冬になると、必ず聞くのが「冬はダイエットに適した季節」という言葉です。
冬は体温を上げるために多くの脂肪を燃焼するから、消費カロリーが増え、痩せやすくなるというのがその理屈です。冬に消費カロリーが増えているのをどう確かめるかというと、吐き出す二酸化炭素の量を計測するのです。ヒトが酸素を吸うのはエネルギーを作るためであり、エネルギーを作った後は、二酸化炭素を吐き出します。
だから、吐き出す二酸化炭素の量が多いほど、多くの脂肪を燃焼したと言えます。そして、冬は、多くの二酸化炭素を吐き出すので、脂肪を燃焼している証拠だとされます。
もっともらしい理屈ですけど、冬にどんどん痩せていく人を見ることなんて滅多にありません。理屈がまちがっていると疑うべきでしょう。
水はどこに行くのか
ヒトが、ブドウ糖や脂肪酸からエネルギーを作る過程では、二酸化炭素の他に水も発生します。
体内で作られるエネルギーが多ければ、二酸化炭素とともに水も、体外に多く捨てられなければなりません。
冬に吐き出す二酸化炭素の量が増えるのなら、外に捨てる水も増えていないとおかしいですよね。でも、冬は体外に捨てる水の量が増えると言う人を見たことがありません。
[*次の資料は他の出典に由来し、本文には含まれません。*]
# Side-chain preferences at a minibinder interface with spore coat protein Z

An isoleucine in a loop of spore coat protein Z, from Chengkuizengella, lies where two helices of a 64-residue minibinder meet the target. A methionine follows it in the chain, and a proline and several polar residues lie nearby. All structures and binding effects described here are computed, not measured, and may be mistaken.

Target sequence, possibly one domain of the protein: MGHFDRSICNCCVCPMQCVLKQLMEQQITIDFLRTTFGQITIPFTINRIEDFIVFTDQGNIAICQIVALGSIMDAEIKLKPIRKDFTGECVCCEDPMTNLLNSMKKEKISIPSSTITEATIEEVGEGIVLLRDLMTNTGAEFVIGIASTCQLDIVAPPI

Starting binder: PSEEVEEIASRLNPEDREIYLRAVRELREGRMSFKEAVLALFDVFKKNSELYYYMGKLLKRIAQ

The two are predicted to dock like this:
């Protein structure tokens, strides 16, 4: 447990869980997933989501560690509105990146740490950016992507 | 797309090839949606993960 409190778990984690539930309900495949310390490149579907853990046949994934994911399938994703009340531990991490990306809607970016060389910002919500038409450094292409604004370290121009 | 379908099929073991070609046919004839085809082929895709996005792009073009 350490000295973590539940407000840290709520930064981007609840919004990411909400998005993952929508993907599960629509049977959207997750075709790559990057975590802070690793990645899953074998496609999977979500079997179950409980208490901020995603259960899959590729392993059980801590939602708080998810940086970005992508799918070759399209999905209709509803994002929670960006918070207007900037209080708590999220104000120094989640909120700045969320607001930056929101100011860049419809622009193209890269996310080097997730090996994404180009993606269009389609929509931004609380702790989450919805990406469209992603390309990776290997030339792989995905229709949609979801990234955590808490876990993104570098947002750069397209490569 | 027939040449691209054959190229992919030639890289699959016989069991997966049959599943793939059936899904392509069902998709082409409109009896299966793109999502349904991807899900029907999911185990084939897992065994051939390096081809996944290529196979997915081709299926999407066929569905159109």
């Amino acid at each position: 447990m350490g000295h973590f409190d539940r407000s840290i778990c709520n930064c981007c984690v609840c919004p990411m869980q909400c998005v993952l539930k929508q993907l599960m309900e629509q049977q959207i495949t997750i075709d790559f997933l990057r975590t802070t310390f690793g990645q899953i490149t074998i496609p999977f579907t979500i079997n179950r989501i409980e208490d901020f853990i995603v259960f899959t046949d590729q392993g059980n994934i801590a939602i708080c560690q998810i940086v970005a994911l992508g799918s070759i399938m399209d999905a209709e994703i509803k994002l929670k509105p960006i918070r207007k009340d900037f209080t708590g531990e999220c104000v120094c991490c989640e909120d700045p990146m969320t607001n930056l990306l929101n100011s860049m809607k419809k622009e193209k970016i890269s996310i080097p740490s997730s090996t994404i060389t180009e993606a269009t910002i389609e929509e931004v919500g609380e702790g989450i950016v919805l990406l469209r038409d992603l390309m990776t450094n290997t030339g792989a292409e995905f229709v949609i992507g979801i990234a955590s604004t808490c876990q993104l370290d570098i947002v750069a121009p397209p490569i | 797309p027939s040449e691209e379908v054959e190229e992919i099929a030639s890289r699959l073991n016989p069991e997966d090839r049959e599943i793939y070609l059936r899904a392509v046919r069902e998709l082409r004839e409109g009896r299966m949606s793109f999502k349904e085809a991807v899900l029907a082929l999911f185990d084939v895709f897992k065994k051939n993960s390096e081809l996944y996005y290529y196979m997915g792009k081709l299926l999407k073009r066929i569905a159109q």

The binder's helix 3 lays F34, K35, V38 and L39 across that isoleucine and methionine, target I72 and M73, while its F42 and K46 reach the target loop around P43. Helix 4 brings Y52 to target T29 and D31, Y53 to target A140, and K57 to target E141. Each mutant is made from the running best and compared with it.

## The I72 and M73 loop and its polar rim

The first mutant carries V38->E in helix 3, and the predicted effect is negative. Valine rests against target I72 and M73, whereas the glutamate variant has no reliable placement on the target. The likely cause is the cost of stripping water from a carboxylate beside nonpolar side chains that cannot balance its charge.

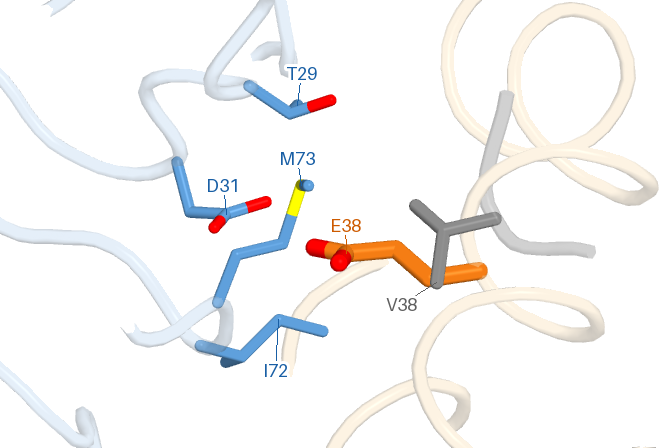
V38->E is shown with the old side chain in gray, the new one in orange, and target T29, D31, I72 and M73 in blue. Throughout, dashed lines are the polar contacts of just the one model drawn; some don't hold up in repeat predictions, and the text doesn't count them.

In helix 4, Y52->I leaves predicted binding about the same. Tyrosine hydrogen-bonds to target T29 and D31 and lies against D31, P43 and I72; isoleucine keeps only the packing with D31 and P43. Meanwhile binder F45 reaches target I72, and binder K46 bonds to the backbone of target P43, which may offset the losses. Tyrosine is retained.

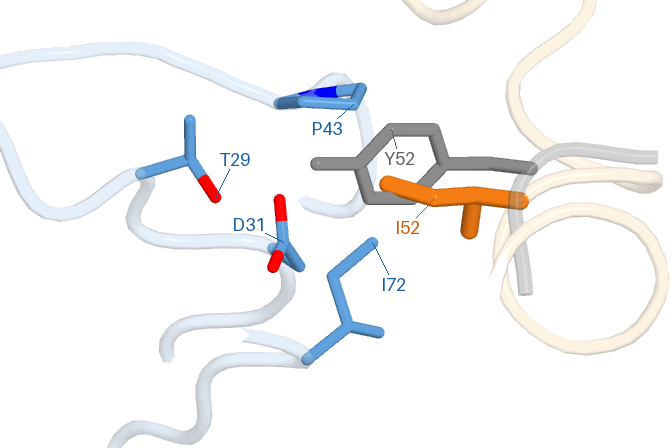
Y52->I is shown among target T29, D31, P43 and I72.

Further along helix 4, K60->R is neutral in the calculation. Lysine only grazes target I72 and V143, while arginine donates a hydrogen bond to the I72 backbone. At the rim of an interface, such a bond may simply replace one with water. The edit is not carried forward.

夏の方が、汗をたくさんかくんだから、痩せやすいのは夏だという主張が出てきても良さそうなものですが、誰も言わないのが不思議です。
冬に痩せない理由はいろいろ作られていく
ダイエットの専門家たちが、冬に痩せない人がいることに対しては、いろんな理由を並べてきます。
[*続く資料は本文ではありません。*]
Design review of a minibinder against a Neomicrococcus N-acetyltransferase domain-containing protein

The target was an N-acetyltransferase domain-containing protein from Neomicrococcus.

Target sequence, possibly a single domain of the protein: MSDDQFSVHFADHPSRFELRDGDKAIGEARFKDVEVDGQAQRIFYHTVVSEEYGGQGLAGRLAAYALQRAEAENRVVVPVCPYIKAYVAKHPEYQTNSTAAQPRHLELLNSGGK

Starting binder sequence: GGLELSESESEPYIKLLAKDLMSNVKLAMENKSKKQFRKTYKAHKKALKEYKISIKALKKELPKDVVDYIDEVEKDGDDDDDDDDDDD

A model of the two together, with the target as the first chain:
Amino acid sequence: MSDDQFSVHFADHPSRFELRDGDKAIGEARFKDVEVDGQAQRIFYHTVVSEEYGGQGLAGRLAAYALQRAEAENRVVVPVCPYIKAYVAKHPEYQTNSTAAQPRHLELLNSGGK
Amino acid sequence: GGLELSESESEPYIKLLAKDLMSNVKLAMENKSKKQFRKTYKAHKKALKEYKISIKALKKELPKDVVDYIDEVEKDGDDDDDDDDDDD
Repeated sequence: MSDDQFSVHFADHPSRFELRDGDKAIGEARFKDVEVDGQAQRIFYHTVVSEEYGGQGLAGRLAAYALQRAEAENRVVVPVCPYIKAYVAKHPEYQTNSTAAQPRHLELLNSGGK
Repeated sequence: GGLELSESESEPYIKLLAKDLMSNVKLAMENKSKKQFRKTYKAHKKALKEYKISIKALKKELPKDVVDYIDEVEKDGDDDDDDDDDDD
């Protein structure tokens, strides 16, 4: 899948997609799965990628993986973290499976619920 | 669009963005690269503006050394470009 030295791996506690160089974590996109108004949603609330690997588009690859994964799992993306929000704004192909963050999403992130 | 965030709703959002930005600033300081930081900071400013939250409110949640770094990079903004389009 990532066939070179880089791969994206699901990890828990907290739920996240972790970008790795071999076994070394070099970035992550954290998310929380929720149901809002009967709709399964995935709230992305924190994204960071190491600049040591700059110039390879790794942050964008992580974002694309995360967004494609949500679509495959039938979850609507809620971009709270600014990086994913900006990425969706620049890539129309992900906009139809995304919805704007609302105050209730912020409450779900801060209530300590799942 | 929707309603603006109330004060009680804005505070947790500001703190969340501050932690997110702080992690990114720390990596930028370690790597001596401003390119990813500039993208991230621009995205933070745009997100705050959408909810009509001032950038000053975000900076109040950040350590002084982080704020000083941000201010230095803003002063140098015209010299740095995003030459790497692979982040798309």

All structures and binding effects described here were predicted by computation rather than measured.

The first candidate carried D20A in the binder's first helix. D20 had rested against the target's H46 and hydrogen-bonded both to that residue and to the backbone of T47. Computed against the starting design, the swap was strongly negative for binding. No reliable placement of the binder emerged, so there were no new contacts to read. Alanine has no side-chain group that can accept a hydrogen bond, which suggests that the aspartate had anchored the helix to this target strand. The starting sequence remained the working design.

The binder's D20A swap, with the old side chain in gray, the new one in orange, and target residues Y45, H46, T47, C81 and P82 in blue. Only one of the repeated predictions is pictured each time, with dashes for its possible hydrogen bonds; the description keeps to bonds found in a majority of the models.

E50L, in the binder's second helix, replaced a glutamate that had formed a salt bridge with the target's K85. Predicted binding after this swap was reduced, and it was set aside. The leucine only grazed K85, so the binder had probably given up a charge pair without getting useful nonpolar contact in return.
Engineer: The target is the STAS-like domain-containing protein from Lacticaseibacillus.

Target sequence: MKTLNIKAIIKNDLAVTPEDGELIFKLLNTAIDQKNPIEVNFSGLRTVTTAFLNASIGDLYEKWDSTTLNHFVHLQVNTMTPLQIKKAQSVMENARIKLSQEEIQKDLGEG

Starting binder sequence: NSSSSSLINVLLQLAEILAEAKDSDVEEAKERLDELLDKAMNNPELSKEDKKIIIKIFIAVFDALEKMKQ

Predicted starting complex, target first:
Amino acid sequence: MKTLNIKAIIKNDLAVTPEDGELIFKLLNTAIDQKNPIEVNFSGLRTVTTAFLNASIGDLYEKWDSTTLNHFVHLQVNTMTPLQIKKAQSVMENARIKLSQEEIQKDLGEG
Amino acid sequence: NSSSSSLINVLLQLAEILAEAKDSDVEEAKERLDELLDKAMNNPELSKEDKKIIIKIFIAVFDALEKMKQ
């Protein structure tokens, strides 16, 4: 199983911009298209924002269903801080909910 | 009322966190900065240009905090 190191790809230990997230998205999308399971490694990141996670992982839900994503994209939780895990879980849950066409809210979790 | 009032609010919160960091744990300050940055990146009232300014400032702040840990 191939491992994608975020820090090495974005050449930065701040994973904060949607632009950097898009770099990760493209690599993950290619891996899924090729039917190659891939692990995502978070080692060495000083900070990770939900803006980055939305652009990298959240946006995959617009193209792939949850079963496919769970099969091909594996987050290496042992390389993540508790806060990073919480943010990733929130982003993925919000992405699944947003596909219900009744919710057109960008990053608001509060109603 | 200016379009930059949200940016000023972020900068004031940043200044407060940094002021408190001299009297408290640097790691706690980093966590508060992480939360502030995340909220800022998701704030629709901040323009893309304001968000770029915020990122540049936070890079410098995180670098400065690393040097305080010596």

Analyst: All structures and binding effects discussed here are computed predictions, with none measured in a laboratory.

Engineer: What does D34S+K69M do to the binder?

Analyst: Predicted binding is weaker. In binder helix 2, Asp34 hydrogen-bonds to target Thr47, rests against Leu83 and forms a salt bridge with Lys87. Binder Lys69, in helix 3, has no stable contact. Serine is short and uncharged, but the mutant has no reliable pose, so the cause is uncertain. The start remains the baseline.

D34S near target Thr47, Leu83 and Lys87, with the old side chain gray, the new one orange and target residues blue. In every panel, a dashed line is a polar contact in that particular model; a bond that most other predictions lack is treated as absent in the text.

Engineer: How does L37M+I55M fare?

- 忘年会や新年会などのイベントで摂取カロリーが増える
- 冬は暖房を使うので、室内にいると脂肪が燃焼しにくくなる
- おいしいものをたくさん食べる
- 寒くて動かなくなる
確かに食べすぎや運動不足は、太りやすくなりますけど、そんなことを言ったら、夏だって暑いから運動しなくなりますし、冷房がきいた部屋でおいしいものを食べていれば太りますよ。
冬は暖房を使うから太るなんて言うのは、なんなんでしょうね。
そもそも、冬に体温を上げるために際限なく脂肪を燃焼するのなら、寒さなんて感じないでしょう。それと、冬は、熱を外に逃がさないために末端の血流を抑制し、体の中心に熱を維持すると言われています。
これ、矛盾してないですか?
冬に体温を上げるためにたくさんの脂肪を燃焼できるのなら、末端の血流を抑えて熱を外に逃がさないようにする必要はないですよね。上げられる体温には限界があるから、末端の血流を抑えているのではないでしょうか。
エネルギーがどのようにして作られるのかを勉強しよう
そもそも、脂肪が燃焼するなんて言う人の言葉を信じてはいけません。体内で脂肪は燃焼しません。もちろん、糖も燃焼しません。
このような言葉に騙されないためには、体内で、どのようにしてエネルギーが作られるのかを知る必要があります。そのためには、生化学の本を読んで勉強しなければなりません。
生化学の入門書としておすすめなのは、大平万里先生の『「代謝」がわかれば身体がわかる 』です。この本は、一般向けにたとえ話を交えながら、体内でエネルギーが作られる仕組みをわかりやすく解説しています。
冬は痩せやすい季節だと信じている人に読んで欲しいですね。